Only preincubations with vine shoot extract concentrations of 1–10 µg/mL led to significant reduced riboflavin-induced DNA damage after 24 h. Oxidative DNA damage was decreased after incubation with 1 µg/mL vine shoot extract, whereas preincubation with 50 µg/mL vine shoot extract led to significant increase of oxidative DNA damage.

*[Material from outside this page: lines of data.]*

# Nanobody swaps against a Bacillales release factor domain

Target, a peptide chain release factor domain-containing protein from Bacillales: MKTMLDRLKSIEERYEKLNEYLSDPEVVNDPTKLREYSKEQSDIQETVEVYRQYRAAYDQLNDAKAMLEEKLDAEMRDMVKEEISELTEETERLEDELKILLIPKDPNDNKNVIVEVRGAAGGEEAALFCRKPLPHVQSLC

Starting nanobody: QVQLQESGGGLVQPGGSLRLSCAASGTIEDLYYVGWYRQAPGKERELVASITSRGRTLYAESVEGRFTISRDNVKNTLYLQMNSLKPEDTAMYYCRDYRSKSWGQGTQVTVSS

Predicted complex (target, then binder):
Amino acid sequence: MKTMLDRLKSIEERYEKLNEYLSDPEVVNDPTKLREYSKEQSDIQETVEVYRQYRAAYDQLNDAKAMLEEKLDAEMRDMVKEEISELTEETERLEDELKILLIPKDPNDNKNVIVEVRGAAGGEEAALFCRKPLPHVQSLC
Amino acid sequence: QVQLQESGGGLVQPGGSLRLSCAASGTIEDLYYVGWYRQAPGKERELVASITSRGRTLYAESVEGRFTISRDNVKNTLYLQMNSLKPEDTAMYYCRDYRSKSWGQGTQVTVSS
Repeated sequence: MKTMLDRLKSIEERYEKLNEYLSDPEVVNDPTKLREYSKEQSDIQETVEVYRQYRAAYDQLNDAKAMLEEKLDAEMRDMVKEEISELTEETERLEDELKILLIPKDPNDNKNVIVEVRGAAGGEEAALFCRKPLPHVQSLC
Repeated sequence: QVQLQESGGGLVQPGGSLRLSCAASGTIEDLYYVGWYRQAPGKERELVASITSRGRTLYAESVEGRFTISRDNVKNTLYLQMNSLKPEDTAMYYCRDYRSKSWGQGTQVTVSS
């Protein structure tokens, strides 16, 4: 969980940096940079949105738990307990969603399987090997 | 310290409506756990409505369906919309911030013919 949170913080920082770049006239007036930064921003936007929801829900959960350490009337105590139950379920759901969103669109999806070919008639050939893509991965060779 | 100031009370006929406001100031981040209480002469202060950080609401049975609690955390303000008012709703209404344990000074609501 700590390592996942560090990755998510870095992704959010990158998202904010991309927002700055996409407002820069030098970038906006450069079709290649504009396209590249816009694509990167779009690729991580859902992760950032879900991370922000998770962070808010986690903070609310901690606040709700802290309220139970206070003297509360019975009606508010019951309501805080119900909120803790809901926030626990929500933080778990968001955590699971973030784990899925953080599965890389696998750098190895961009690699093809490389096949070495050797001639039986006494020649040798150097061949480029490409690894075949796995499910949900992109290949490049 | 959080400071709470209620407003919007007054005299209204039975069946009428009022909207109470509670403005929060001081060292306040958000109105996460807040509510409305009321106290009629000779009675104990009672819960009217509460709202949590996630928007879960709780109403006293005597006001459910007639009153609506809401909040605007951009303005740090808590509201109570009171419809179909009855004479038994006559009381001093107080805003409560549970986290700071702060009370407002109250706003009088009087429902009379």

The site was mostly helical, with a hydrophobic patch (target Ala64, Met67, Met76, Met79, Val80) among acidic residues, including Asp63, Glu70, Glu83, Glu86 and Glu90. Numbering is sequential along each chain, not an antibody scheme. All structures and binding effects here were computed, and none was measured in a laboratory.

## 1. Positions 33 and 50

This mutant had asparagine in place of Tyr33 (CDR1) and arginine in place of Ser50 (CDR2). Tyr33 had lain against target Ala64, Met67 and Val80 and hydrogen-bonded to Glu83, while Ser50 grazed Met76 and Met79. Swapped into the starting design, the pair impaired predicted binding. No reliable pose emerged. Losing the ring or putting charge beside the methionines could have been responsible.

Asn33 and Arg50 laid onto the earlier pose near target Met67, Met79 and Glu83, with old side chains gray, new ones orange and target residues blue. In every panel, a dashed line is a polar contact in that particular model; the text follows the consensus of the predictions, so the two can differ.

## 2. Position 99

4. Discussion and Conclusion

In previous studies, polyphenol rich extracts have been shown to protect against oxidative DNA damage. After preincubations of Caco-2 cells with apple juice and bilberry extract and subsequent induction of oxidative DNA damage by menadione, “U-shaped” forms of concentration curves were observed [10,11]. DNA-protective effects for example were described after 24 h incubation with 50 µg/mL bilberry extract and 5 µg/mL bilberry extract with FPG-treatment, respectively. In contrast, prooxidative effects were detected at high concentrations of bilberry extract (250–500 µg/mL) [10]. Furthermore, several polyphenolic compounds were described to be protective against oxidative DNA damage. Relatively low concentrations of grape seed polyphenols, namely catechin and gallic acid, have led to decreased H₂O₂-induced DNA damage in mice spleen cells [12]. In addition, resveratrol protected against arsenic-trioxide-induced oxidative damage at simultaneous exposure to 20 µM As₂O₃ and 5 µM resveratrol in human bronchial epithelial (HBE) cells [13].

Taken together, vine shoot extract showed protective effects against riboflavin-induced DNA damage, which was significantly reduced after 2 and 24 h preincubation with vine shoot extract at concentrations of 1–30 µg/mL and 1–10 µg/mL, respectively. These effects may be attributable to contained polyphenolic substances, which has to be further investigated.